### Input data
Content starts
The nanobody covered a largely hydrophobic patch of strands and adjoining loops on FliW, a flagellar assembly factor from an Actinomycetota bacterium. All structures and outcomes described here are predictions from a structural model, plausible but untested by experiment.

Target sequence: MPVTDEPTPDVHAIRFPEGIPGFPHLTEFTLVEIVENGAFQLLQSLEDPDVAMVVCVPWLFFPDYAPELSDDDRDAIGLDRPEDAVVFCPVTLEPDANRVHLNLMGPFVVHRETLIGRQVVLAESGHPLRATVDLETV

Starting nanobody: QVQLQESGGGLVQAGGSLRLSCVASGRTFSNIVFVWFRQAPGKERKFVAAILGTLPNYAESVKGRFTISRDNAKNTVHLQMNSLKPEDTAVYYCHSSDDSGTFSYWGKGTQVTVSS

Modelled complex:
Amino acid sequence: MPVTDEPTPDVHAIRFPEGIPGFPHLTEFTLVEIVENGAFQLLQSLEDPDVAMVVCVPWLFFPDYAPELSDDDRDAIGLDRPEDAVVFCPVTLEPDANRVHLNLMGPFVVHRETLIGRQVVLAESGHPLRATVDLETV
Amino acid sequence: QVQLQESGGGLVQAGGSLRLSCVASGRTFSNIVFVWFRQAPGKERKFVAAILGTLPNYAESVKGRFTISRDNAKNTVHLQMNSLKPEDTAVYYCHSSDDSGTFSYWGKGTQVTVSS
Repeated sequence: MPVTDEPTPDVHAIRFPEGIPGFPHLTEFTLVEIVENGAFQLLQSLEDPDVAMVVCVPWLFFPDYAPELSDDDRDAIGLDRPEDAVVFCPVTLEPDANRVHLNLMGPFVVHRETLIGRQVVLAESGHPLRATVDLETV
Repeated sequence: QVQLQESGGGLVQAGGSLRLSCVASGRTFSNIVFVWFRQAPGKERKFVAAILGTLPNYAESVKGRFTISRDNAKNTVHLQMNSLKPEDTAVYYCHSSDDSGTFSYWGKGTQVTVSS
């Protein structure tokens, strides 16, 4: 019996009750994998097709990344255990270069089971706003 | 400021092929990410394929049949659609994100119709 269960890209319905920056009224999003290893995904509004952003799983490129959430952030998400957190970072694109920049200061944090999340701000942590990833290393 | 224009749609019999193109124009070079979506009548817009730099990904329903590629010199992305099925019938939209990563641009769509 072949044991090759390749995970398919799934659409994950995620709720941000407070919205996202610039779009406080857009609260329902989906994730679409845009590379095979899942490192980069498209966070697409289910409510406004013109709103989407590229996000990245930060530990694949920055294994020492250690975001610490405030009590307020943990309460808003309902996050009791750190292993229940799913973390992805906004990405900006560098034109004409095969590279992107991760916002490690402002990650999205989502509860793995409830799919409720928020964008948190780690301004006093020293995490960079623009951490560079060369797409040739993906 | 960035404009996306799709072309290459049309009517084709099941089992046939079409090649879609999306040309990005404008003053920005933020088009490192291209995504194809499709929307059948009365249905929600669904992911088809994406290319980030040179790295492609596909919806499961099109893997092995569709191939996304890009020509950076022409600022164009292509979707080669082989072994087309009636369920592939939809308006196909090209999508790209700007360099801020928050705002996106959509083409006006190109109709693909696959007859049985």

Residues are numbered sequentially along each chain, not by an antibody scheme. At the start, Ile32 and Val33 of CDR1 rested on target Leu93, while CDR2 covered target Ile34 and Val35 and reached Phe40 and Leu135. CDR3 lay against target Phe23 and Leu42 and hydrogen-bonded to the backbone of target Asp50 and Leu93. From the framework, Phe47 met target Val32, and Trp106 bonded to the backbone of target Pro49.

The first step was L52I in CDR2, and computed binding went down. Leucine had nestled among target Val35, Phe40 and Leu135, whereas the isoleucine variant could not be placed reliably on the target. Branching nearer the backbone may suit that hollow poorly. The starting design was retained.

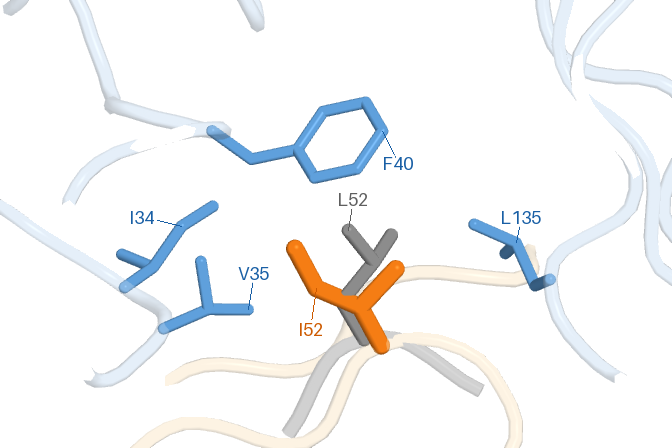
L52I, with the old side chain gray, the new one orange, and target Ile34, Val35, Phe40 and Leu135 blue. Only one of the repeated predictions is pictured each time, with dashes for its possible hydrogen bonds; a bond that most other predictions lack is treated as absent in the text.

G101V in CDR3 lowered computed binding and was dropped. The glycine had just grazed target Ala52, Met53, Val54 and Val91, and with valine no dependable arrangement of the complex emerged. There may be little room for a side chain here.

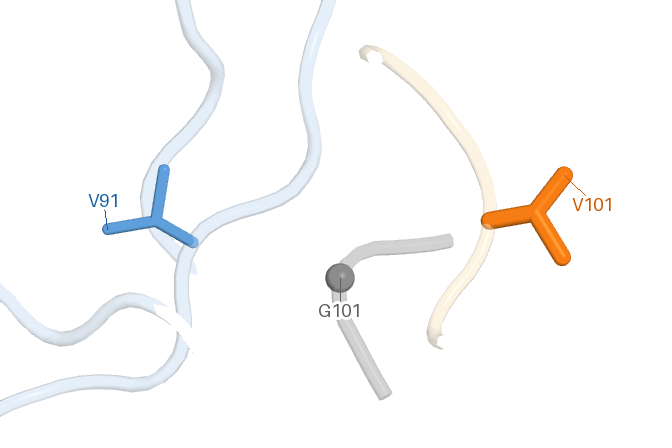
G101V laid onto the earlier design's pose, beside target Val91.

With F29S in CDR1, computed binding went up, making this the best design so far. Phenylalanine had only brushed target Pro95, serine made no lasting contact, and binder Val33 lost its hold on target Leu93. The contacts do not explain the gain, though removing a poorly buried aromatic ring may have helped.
Content ends
### Problem to work on
Scan the entries for the word "nanobody". Report each line that has it.

### Completed task
The nanobody covered a largely hydrophobic patch of strands and adjoining loops on FliW, a flagellar assembly factor from an Actinomycetota bacterium. All structures and outcomes described here are predictions from a structural model, plausible but untested by experiment.
Starting nanobody: QVQLQESGGGLVQAGGSLRLSCVASGRTFSNIVFVWFRQAPGKERKFVAAILGTLPNYAESVKGRFTISRDNAKNTVHLQMNSLKPEDTAVYYCHSSDDSGTFSYWGKGTQVTVSS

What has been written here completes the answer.